小的时候,常问自己:我是谁?我是从哪儿来的?你问过这样的问题吗?

答案是否定的?

那只说明你的记忆力不如我。

我紧紧地盯着面前的这双眼睛——虽然这双眼睛带着血丝,而且瞪的浑圆,甚至在旁人看来几乎是“凶狠的”,但我还是能从这眼神中找到我熟悉的东西——恐惧、乞求、悲伤。这些东西让我生出一点儿怜悯之情,虽然这种眼神我已经看见过太多。于是,我的动作再无迟缓,手中的利刃轻巧的在那项间掠过。灿烂的血花溅后,那双眼睛渐渐失去了光彩,然后渐渐阖上,就像是宣告一个生命就此离开世间。

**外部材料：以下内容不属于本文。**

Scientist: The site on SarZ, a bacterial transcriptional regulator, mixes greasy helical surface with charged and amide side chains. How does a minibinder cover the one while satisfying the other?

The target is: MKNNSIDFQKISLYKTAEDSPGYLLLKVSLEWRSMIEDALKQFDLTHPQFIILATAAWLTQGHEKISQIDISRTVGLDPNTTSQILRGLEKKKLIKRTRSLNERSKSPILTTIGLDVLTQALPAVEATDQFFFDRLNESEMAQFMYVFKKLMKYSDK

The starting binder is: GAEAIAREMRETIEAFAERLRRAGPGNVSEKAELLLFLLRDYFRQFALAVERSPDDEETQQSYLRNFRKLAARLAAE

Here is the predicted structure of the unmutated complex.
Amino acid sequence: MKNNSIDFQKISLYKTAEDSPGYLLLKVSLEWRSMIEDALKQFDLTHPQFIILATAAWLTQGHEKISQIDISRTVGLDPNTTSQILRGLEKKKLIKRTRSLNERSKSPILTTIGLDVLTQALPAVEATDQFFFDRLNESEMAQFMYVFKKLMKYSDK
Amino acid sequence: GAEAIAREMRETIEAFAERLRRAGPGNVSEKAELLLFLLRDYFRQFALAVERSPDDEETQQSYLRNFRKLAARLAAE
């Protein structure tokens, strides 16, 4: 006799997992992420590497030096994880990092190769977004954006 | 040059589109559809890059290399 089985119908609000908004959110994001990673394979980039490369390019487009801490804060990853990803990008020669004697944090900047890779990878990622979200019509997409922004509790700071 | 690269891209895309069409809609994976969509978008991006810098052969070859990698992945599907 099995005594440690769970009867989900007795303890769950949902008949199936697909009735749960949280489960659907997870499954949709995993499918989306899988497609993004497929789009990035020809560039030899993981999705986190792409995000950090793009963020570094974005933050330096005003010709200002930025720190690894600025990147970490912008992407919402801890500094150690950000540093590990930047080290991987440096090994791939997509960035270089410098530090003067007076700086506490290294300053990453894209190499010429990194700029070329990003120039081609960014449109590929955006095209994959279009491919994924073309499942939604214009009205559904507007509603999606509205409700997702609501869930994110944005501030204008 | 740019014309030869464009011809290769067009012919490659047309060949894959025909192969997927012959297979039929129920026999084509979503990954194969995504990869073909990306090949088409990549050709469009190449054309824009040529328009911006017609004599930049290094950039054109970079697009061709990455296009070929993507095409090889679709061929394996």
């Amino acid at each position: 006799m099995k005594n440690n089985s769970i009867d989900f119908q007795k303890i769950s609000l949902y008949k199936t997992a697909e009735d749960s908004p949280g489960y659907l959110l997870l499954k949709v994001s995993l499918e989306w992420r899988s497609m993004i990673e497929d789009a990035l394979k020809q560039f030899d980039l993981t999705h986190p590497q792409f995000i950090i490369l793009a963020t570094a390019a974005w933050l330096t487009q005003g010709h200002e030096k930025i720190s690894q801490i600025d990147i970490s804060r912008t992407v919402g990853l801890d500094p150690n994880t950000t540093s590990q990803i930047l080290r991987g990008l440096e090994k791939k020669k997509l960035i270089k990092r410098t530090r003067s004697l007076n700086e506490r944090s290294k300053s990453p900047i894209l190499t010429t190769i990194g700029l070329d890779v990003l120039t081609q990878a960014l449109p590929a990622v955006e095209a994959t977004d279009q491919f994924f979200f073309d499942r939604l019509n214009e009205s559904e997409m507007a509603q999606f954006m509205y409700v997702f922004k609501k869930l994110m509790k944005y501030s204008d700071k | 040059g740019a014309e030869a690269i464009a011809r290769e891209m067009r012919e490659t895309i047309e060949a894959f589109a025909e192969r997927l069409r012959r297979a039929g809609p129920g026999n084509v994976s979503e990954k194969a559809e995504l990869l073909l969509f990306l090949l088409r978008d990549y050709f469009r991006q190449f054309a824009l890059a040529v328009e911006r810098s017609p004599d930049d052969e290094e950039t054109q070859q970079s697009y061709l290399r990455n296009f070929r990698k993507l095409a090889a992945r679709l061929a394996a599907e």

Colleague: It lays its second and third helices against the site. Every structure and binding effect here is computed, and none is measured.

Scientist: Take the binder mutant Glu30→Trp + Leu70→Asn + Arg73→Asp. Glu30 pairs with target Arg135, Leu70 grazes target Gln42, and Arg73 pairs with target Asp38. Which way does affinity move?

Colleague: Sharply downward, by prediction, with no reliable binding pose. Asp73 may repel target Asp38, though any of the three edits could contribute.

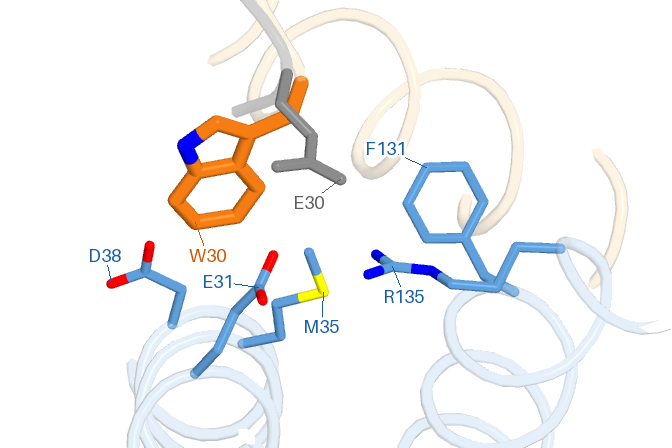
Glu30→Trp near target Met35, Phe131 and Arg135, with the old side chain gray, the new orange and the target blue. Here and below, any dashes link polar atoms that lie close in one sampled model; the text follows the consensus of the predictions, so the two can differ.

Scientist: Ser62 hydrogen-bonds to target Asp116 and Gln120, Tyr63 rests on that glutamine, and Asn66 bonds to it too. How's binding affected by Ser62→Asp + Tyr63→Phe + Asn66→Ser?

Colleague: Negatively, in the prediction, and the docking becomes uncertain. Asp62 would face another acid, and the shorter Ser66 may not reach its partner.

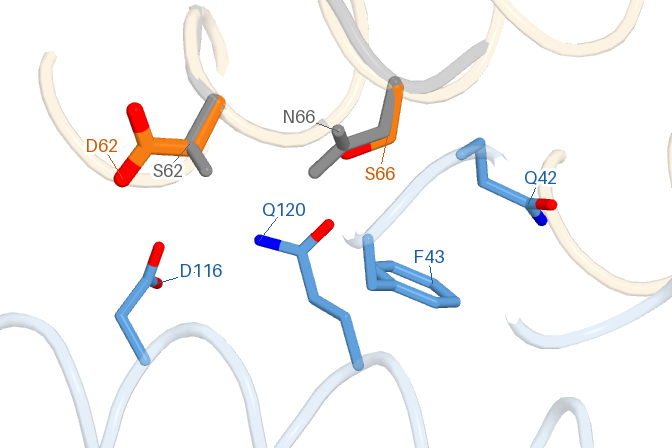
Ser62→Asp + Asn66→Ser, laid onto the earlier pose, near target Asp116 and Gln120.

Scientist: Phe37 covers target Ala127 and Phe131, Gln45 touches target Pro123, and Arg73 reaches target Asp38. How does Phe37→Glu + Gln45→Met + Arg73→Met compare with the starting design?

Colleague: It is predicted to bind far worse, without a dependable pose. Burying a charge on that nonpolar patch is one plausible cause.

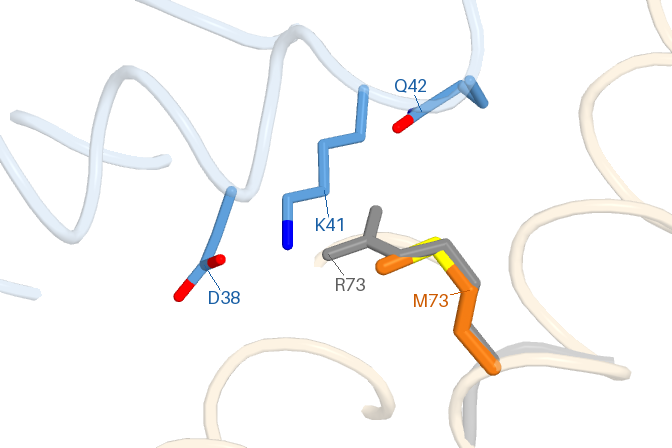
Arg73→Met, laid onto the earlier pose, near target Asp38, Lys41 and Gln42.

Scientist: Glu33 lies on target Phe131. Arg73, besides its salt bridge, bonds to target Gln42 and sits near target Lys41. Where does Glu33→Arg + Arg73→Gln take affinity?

让死亡的过程尽量缩短,这是我唯一能做到的,也是我怜悯的唯一表现。

这是我的工作,准确地说,这是我的工作之一。我这项工作的重要内容之一就是上面的程序。但是,每当我挥完这“神圣的”一刀之后,都会呆呆的愣上稍许,这是我的坏习惯。不过还好,每次当我发愣的时候总会有人及时叫醒我,当然,这次也不例外。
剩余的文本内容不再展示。